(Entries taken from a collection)
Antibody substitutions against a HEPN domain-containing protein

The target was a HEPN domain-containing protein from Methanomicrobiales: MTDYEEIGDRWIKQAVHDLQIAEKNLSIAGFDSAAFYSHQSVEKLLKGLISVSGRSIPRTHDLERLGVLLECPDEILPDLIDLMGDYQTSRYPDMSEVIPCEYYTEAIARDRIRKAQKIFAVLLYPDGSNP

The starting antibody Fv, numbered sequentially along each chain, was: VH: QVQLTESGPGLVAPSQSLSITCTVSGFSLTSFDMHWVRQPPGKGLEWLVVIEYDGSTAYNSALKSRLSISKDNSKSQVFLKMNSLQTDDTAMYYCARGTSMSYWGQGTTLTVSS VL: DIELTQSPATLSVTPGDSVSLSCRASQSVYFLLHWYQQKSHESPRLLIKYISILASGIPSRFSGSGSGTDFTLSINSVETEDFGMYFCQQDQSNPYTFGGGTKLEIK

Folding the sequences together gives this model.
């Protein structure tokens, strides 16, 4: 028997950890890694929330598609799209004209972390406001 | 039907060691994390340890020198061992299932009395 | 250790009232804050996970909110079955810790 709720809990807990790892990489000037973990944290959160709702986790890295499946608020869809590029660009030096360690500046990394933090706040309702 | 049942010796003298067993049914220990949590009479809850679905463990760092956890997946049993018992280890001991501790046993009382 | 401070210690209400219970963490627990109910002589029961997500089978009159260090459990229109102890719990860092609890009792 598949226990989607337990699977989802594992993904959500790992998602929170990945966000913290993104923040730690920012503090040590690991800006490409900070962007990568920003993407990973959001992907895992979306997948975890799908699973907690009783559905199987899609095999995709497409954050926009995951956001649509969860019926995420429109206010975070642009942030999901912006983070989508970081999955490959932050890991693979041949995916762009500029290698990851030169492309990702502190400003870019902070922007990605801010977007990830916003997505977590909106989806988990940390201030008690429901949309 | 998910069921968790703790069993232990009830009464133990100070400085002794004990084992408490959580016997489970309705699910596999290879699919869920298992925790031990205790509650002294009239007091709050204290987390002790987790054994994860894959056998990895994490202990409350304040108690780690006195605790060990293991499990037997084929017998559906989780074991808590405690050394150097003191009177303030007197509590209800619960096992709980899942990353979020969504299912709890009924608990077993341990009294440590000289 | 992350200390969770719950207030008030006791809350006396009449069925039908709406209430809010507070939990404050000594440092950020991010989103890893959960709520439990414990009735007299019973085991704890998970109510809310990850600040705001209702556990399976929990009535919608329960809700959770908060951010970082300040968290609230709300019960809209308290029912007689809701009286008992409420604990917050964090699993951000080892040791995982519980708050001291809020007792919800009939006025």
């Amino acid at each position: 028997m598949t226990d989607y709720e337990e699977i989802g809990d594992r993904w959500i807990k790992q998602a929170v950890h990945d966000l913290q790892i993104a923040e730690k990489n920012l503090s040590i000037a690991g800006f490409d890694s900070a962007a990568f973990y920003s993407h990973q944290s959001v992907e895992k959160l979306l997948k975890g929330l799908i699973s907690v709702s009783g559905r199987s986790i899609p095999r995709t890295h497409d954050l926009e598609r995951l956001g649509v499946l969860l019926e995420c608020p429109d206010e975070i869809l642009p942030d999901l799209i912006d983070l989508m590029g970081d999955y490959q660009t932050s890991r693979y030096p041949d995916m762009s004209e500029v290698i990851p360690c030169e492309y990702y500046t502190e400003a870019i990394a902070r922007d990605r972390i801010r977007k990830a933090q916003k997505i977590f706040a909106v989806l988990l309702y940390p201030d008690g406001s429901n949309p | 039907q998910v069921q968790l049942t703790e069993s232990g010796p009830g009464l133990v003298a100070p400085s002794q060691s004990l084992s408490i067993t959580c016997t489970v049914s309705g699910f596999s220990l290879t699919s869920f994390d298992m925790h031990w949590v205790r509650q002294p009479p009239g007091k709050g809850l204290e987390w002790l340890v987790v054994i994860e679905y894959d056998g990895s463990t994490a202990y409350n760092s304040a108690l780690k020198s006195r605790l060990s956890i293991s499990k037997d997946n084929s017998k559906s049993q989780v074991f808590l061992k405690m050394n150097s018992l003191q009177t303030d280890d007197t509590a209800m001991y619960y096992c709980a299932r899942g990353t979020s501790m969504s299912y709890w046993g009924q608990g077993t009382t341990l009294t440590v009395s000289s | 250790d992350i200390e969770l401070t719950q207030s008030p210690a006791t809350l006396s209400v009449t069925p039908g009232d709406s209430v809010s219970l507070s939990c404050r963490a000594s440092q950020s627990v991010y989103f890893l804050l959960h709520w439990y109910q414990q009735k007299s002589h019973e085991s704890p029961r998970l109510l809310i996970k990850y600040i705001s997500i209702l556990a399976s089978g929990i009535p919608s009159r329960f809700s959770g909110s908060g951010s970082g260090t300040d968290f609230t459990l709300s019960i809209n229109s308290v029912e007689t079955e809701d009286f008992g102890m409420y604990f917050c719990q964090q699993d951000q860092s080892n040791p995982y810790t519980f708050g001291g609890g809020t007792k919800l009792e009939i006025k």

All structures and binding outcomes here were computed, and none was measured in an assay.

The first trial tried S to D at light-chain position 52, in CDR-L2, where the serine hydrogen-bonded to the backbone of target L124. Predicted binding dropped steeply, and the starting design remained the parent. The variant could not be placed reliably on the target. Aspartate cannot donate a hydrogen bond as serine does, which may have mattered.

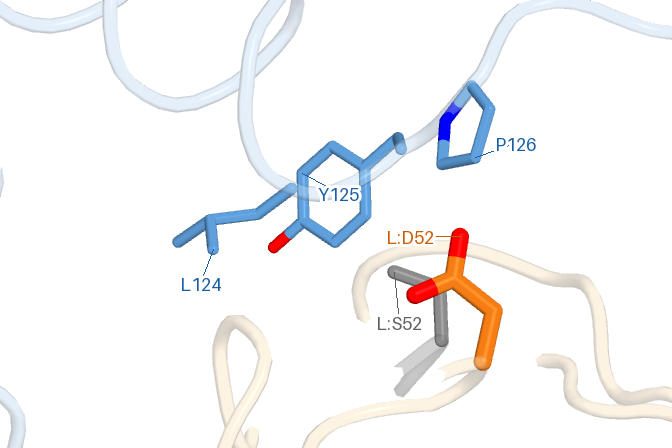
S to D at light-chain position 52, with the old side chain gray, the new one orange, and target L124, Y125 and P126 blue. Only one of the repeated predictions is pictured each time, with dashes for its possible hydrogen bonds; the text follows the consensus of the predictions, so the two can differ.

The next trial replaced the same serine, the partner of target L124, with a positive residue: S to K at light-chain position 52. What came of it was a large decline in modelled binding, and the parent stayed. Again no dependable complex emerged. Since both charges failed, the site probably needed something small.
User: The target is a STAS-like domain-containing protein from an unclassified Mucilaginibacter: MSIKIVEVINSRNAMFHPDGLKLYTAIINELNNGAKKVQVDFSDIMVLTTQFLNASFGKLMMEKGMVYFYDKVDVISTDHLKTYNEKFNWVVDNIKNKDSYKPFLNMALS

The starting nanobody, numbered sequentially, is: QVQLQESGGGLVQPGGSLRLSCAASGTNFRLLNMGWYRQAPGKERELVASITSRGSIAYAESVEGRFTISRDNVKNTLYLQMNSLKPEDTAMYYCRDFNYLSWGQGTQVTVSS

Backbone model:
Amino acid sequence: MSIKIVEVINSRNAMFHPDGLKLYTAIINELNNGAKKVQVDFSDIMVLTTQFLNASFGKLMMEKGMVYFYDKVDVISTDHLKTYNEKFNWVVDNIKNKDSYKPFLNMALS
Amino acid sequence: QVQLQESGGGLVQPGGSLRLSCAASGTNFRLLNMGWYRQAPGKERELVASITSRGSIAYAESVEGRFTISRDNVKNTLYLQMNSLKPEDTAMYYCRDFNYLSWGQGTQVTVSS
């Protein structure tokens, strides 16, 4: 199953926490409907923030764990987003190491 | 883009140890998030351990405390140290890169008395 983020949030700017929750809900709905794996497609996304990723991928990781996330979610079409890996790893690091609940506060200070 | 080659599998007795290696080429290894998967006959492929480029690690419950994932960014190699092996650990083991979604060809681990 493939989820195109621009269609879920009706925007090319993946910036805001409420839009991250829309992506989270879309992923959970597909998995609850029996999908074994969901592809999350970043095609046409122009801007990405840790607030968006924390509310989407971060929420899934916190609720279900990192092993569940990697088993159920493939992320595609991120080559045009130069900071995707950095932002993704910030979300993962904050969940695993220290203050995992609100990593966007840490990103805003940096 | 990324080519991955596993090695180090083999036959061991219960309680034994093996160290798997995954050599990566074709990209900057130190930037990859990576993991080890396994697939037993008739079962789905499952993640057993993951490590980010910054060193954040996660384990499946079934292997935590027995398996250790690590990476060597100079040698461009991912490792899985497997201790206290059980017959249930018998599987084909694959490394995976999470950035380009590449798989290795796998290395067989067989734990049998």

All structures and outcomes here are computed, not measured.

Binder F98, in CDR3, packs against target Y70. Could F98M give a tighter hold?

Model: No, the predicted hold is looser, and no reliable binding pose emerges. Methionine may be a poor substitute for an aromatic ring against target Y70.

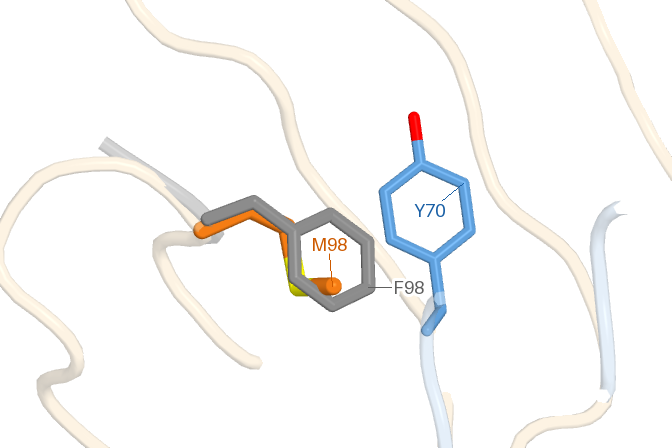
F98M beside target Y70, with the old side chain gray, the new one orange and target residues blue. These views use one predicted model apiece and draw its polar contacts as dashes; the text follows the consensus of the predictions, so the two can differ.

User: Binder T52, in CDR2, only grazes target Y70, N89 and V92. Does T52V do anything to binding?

# [Try it]
Across the data, find each line that has "MSIKIVEVINSRNAMFHPDGLKLYTAIINELNNGAKKVQVDFSDIMVLTTQFLNASFGKLMMEKGMVYFYDKVDVISTDHLKTYNEKFNWVVDNIKNKDSYKPFLNMALS" in it and copy that line.

# [Result]
User: The target is a STAS-like domain-containing protein from an unclassified Mucilaginibacter: MSIKIVEVINSRNAMFHPDGLKLYTAIINELNNGAKKVQVDFSDIMVLTTQFLNASFGKLMMEKGMVYFYDKVDVISTDHLKTYNEKFNWVVDNIKNKDSYKPFLNMALS
Amino acid sequence: MSIKIVEVINSRNAMFHPDGLKLYTAIINELNNGAKKVQVDFSDIMVLTTQFLNASFGKLMMEKGMVYFYDKVDVISTDHLKTYNEKFNWVVDNIKNKDSYKPFLNMALS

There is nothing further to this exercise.